Anything I’m missing?
Dr. Grobmyer: One of the things we talk about is a bigger concept which is focused on the idea of personalizing the treatment of breast cancer to the specific type of cancer that a patient has, the patient’s specific situation, and the other health issues that patients have. I would say 15 years ago patients would come in with breast cancer and they were pretty much all treated the same way because we didn’t know who was going to do well and who wasn’t going to do well. I think this is an excellent example of our learning about the biology of breast cancer and how different treatments we have affect patients with different biology. It’s allowing us to really tailor the treatment specifically to the patient and their type of breast cancer. The benefit to patients of course is they can often get more effective therapies this way and avoid treatments that really aren’t helpful to them. The same thing is happening in the world of medical oncology with chemotherapy. Nowadays we have molecular tests where we actually test the tumor and with those tests we can determine which patients will actually benefit from chemotherapy and which won’t. If a patient is not going to benefit much from chemotherapy, we can counsel them that maybe we should not take chemotherapy in this particular case. So, I think this is just the beginning of a very exciting time where we’re able to tailor specific treatments to a patient’s needs.
Are there certain breast cancers that you can say you would definitely use this on?
Dr. Grobmyer: We use it generally in patients with smaller breast cancers. In this country we see many patients with small breast cancers because they’re picked up on mammographic screening. The other groups of patients we concentrate on are those who have hormonally sensitive breast cancers which constitutes the majority of breast cancers these days.
How long have you been treating breast cancer patients?
Dr. Grobmyer: Since 1995.
Of the breast cancer patients that you’ve treated, how often do you see that chemo and radiation had no impact?

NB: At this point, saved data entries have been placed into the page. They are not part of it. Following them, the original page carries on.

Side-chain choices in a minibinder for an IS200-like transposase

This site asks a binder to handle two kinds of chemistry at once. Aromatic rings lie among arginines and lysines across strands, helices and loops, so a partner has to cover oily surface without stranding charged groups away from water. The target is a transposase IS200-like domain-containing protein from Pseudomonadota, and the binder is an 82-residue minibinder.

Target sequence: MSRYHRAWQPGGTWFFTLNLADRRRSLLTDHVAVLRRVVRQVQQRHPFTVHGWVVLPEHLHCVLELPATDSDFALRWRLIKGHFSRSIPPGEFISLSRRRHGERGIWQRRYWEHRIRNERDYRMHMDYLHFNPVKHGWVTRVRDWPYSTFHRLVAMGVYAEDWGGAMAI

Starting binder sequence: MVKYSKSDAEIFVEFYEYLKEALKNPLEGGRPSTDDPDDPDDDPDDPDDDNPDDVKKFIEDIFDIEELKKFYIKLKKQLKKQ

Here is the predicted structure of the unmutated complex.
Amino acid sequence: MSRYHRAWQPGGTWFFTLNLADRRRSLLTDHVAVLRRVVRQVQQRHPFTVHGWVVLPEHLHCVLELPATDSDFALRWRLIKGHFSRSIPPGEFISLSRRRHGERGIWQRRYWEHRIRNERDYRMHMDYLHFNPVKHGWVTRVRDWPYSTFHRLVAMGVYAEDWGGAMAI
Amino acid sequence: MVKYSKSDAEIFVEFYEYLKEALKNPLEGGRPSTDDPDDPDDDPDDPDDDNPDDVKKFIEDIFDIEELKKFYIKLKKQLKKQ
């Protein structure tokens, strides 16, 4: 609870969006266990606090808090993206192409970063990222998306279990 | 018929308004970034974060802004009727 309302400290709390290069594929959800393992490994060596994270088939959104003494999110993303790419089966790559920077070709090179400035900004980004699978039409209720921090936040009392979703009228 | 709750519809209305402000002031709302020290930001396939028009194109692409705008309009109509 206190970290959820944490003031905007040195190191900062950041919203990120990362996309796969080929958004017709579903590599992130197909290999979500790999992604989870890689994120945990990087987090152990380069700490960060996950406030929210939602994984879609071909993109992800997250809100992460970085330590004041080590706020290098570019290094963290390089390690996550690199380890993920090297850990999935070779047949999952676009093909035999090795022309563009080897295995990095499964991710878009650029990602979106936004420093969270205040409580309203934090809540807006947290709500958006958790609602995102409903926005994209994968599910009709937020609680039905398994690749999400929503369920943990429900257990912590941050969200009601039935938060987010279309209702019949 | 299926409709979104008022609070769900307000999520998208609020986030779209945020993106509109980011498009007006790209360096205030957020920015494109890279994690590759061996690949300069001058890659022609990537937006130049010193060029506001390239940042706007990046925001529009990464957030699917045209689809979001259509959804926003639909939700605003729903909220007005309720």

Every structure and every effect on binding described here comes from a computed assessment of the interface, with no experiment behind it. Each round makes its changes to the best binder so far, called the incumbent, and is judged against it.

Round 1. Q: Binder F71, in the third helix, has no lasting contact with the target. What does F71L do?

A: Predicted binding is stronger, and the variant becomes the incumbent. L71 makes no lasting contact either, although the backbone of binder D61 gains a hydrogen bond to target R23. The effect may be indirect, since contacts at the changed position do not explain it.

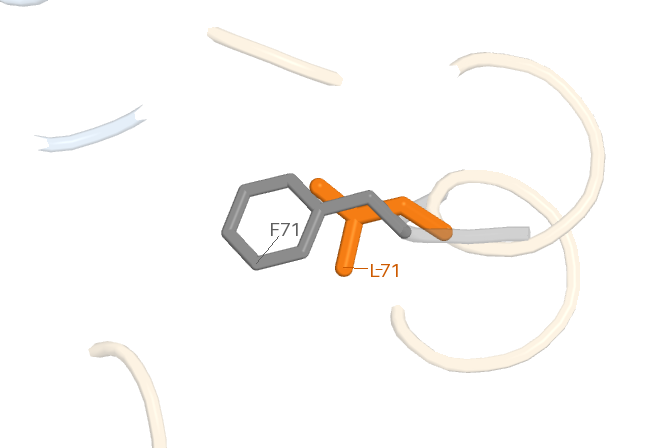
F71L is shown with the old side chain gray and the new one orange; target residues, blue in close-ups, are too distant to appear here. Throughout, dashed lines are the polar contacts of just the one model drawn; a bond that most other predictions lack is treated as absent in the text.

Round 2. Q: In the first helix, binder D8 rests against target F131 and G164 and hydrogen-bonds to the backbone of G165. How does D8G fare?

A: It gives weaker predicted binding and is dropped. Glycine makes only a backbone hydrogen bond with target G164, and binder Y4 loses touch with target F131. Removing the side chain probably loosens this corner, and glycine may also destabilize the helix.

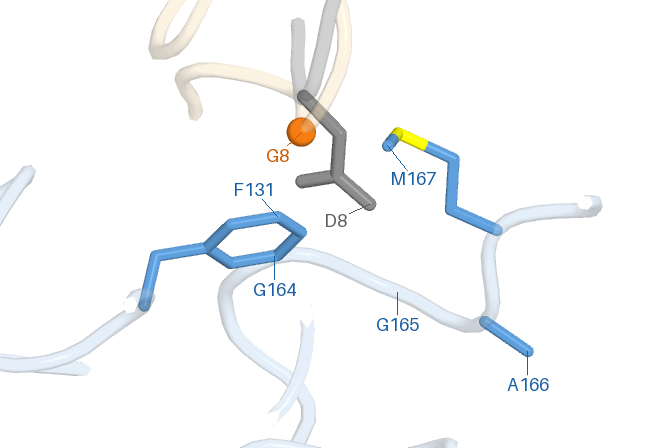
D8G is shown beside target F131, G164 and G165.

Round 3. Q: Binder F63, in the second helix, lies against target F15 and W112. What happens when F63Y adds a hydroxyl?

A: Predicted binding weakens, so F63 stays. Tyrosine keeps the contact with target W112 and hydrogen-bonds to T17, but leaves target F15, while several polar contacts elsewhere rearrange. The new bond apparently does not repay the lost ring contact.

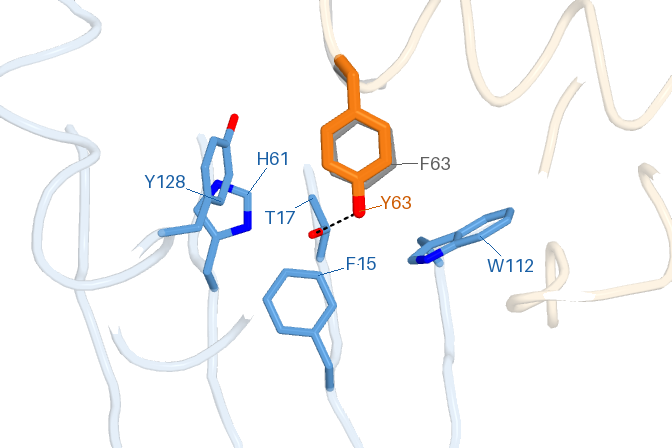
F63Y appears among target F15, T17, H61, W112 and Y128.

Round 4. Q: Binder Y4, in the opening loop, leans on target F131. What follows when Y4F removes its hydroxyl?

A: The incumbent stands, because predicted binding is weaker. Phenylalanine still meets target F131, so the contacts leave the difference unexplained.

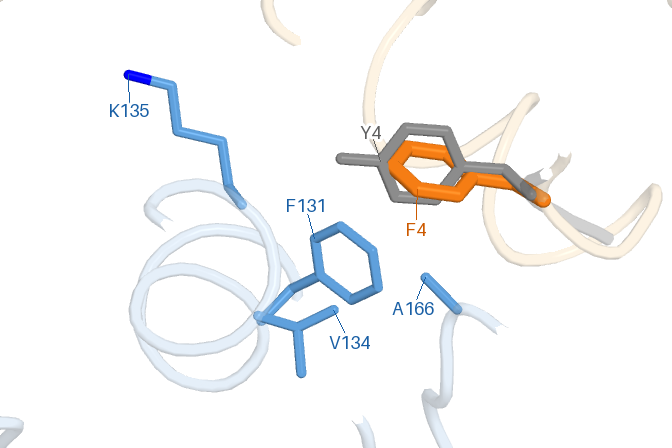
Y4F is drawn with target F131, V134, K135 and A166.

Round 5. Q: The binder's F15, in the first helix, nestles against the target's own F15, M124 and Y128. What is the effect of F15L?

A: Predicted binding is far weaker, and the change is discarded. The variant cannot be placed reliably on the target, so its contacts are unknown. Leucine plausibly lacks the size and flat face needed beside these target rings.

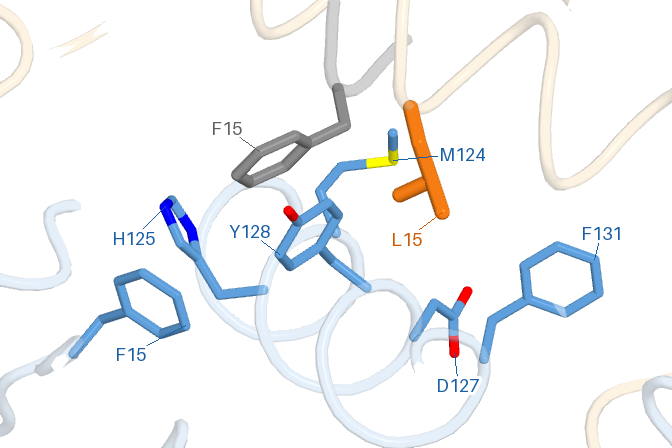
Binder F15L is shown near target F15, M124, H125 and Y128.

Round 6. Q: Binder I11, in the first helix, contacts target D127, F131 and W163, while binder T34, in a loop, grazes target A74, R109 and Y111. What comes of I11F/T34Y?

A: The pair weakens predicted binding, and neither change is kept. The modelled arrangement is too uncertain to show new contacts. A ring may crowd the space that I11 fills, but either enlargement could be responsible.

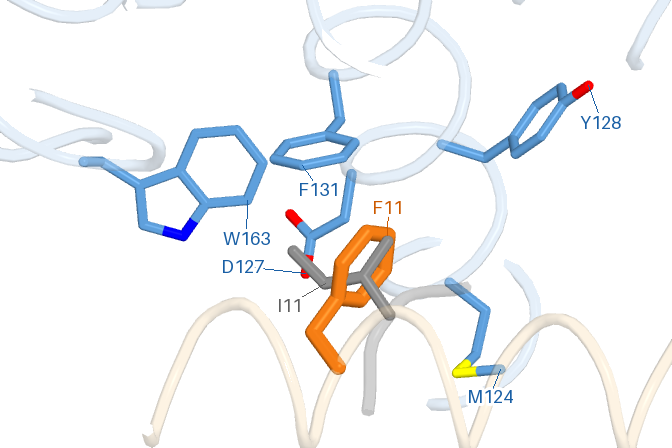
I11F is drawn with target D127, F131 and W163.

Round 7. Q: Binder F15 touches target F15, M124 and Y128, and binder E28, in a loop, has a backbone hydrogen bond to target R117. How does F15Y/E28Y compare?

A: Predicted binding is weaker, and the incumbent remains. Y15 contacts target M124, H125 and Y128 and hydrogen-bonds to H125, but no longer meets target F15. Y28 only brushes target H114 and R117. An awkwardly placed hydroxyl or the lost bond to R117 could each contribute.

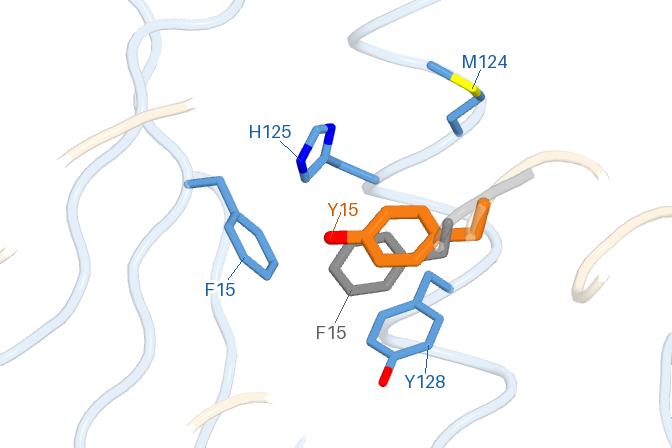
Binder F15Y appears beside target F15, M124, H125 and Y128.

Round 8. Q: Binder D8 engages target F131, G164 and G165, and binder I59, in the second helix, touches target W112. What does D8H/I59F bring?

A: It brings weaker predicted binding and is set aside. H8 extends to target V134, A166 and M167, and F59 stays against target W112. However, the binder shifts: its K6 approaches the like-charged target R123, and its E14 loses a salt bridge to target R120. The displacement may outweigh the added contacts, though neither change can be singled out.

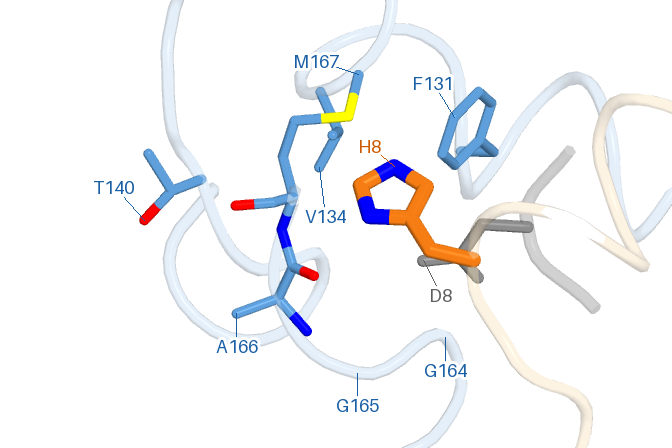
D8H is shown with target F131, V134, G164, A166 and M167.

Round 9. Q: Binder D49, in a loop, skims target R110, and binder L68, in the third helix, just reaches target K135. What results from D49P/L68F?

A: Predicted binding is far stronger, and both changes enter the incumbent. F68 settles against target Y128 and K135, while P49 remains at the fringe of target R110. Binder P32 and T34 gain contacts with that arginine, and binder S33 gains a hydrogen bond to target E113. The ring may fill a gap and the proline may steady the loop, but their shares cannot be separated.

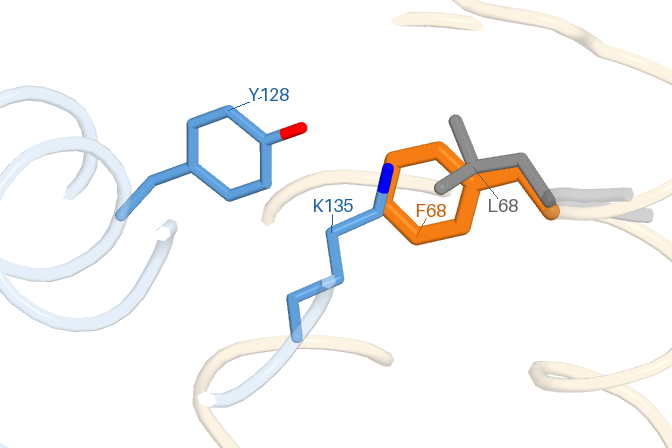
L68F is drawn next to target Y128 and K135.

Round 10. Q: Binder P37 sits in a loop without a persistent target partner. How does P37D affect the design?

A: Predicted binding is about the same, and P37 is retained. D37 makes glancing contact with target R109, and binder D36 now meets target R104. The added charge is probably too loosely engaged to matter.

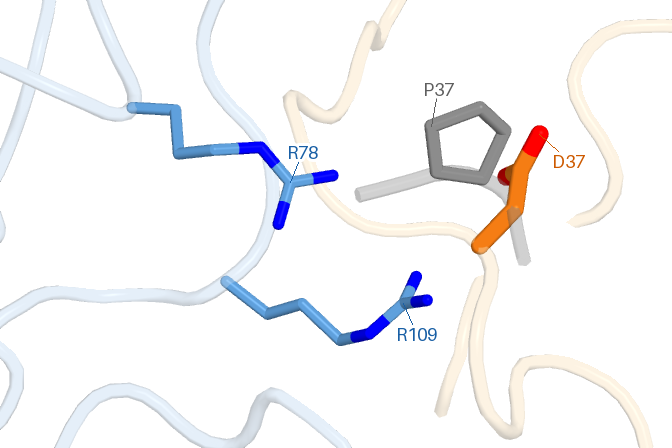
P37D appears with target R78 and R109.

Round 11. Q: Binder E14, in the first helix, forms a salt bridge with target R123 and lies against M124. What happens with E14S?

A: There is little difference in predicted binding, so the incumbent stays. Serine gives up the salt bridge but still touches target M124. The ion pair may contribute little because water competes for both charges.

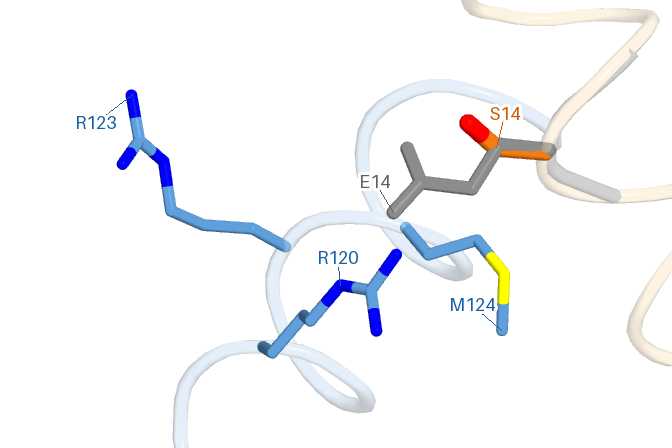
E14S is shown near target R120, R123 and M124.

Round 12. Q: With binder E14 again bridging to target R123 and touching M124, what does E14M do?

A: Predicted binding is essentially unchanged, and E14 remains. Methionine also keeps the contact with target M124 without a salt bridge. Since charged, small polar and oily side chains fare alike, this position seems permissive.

Dr. Grobmyer: That’s hard to say in an individual patient. We make these recommendations based on large studies. So, we analyze the type of tumor that a patient has with certain gene assays for instance, and we can say that based on the gene expression profile the patient may only have a ten percent chance of recurrence. If a patient were to take chemotherapy based on the studies we have, they might benefit by one or two percent and many patients in that setting may say the benefit of chemotherapy is not worth the side effects. We’re able to specifically counsel patients about what their risks are and what the potential benefits are with certain treatments and that is where I think we’re continuing to move in this field.
You sound like you’re excited about where the treatment for breast cancer is going.
Dr. Grobmyer: It’s continually improving and we’re continually developing new drugs that I think we are offering patients more hope than ever for a chance for a cure.